Everyone should use the Oxford comma. Those that do not only mean to subject the world to chaos and disorder.

From a great movie:

#### CODE -->

that that is is
that that is not is not
is that it it is 

--Scott
www.wertel.pro

### RE: An Oxford comma would have been nice…

The best argument I've heard for the "Oxford comma":

"I'd like to thank my parents, George Bush and Oprah Winfrey."

### RE: An Oxford comma would have been nice…

cswilson: I would be re-structuring the complete sentence in this case so as to remove any doubt.

It is a capital mistake to theorise before one has data. Insensibly one begins to twist facts to suit theories, instead of theories to suit facts. (Sherlock Holmes - A Scandal in Bohemia.)

### RE: An Oxford comma would have been nice…

I agree. I would have placed the explicit names ahead of the implicit.

John R. Baker, P.E. (ret)
EX-Product 'Evangelist'
Irvine, CA
Siemens PLM:
UG/NX Museum:

The secret of life is not finding someone to live with
It's finding someone you can't live without

### RE: An Oxford comma would have been nice…

That would work grammatically, but perhaps would not express the writer's order of preference. The comma is a wonderful thing.

### RE: An Oxford comma would have been nice…

No kidding, Kenat. Built a new house last year and the scorpions and black widows moved in before we did.

Thankfully, other than a couple scorpions in the garage and pool, none have made it into the house after the exterminator took care of them and the contractors stopped leaving the doors open.

--Scott
www.wertel.pro

### RE: An Oxford comma would have been nice…

Please remember: we're not all guys!

### RE: An Oxford comma would have been nice…

to Hokie66 - there is an error in the following:

"I didn't know they were called Oxford commas, but when I looked it up, they are the commas which I always use."

The use of the word, "Which" introduces an independent clause to a sentence. By virtue of being independent, you should be able to end the sentence (i.e., with a complete thought) prior to the word, "Which." In the instance of your reply, you should have used the word, "That," which is used when the remainder is not independent of the sentence.

Then again, I could be wrong. . . But I am consistent in review.

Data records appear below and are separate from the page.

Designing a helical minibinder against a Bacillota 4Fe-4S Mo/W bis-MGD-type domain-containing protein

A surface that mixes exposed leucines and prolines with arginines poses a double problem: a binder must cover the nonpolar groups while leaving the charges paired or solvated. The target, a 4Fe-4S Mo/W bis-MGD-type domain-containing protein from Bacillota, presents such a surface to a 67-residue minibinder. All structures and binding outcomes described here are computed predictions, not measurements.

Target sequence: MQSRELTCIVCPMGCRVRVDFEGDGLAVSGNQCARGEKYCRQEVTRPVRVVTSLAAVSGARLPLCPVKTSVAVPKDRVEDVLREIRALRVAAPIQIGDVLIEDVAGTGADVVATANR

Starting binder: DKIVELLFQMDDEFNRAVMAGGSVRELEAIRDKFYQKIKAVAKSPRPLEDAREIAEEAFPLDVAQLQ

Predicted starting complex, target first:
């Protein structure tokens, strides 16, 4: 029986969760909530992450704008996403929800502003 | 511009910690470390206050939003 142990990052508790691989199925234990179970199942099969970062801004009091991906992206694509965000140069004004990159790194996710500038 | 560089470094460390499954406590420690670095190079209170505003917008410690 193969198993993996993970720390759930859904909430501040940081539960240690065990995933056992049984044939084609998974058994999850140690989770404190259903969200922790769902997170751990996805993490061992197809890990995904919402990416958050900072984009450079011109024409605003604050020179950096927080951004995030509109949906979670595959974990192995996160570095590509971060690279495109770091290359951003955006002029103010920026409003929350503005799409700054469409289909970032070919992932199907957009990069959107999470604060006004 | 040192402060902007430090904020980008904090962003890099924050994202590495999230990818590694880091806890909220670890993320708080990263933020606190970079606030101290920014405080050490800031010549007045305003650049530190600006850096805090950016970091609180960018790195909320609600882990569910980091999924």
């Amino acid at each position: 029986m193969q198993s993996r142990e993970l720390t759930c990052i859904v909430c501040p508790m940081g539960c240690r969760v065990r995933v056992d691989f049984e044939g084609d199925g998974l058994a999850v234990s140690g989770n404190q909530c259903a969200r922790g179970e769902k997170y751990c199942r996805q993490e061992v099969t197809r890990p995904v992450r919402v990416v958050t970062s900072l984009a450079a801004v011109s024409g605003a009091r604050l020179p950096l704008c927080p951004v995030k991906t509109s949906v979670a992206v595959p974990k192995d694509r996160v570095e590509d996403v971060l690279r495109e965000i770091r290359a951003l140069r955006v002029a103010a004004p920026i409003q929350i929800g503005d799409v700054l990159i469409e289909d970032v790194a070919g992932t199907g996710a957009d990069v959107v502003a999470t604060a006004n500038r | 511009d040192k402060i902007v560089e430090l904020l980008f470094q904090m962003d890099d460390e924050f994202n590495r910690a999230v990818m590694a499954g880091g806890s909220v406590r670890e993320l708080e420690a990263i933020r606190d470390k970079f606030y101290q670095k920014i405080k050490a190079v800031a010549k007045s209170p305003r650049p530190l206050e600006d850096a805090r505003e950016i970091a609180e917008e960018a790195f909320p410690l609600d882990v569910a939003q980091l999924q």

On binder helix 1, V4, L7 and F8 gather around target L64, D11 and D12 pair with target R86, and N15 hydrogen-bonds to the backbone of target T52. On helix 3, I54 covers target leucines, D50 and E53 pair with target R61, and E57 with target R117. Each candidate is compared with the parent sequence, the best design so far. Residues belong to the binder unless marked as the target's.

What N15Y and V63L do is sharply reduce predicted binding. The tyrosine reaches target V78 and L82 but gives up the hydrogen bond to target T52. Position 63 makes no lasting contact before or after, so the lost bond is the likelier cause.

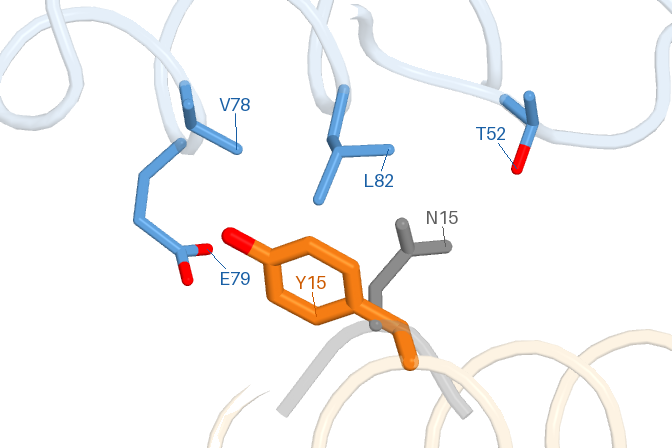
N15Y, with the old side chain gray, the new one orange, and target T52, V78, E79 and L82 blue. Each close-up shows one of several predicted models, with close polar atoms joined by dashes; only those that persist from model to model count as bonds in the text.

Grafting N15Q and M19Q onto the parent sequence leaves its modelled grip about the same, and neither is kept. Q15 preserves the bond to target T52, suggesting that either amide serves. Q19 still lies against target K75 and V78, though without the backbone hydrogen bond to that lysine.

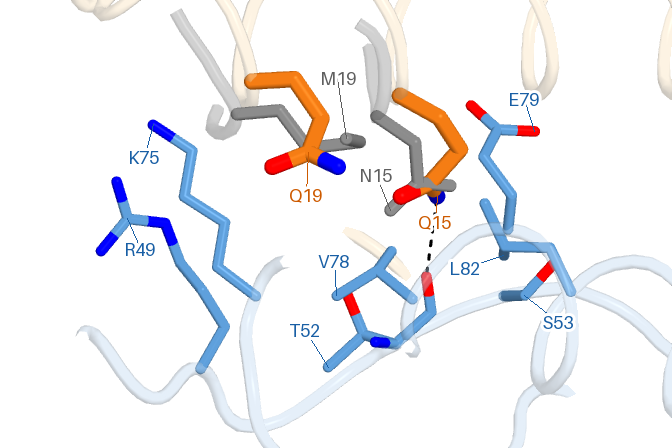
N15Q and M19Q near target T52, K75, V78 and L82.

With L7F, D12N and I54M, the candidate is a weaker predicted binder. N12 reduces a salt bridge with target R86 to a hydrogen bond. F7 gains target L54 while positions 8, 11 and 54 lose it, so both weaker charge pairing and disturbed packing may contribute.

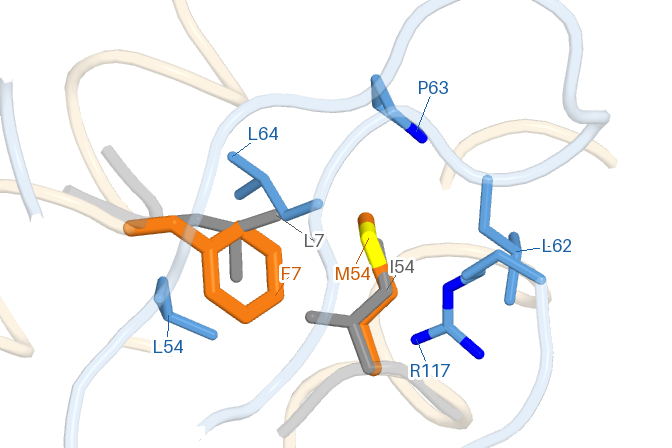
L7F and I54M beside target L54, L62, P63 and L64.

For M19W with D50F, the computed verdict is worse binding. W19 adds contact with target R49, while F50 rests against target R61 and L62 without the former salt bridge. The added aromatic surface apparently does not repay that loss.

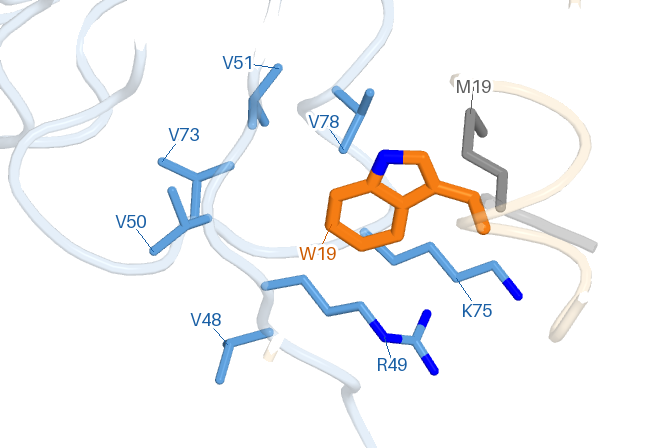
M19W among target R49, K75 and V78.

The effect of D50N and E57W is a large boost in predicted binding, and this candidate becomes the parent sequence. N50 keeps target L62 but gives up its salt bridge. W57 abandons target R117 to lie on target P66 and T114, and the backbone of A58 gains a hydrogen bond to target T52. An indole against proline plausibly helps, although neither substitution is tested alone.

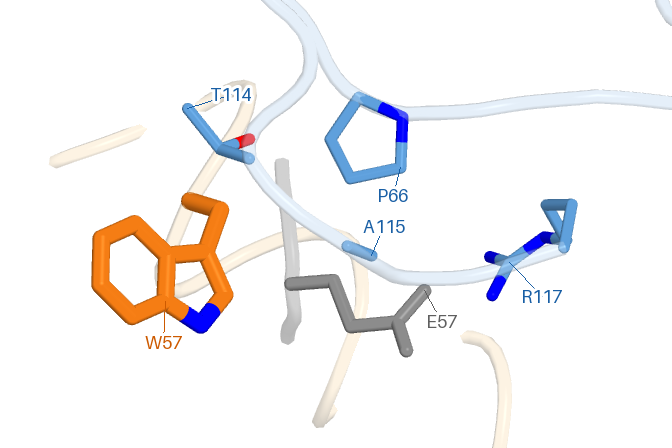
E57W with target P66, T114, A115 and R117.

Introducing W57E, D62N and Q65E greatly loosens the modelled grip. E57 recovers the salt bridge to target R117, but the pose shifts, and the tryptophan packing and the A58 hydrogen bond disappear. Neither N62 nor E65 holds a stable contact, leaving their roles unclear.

Regarding the subject of this thread, I would have used the comma too. I would have also ordered the perils differently. I like to make such ordered lists from fewest words to most words. For me it would have been the following:

"Potential hazards include rattlesnakes, rotating shafts, overhead utilities, moving rig parts, and heat stress while wearing PPE."

Not to be a pedant that is. . .

f-d

ípapß gordo ainÆt no madre flaca!

### RE: An Oxford comma would have been nice…

What's wrong with "...they are the commas I always use." ?

### RE: An Oxford comma would have been nice…

Correction accepted. Thanks.

### RE: An Oxford comma would have been nice…

Here's a case where an Oxford comma would not only have been nice (depending on which side you were on), but worth over $10 million: https://www.nytimes.com/2017/03/16/us/oxford-comma... "A class-action lawsuit about overtime pay for truck drivers hinged entirely on a debate that has bitterly divided friends, families and foes: The dreaded -- or totally necessary -- Oxford comma, perhaps the most polarizing of punctuation marks. What ensued in the United States Court of Appeals for the First Circuit, and in a 29-page court decision handed down on Monday, was an exercise in high-stakes grammar pedantry that could cost a dairy company in Portland, Me., an estimated$10 million."

### RE: An Oxford comma would have been nice…

Somewhere out there is an adherent to a snake-handling religion that must now make a difficult wardrobe choice.

### RE: An Oxford comma would have been nice…

Such an odd thing to include in a hazards list...I'd make an entirely new sentence for rattlesnakes. I don't normally use the Oxford comma, but it would be appropriate in that sentence. Moving rattlesnake up one order in the sentence so it was second to last, instead of last, item would provide even more clarity and eliminate the need for the Oxford comma.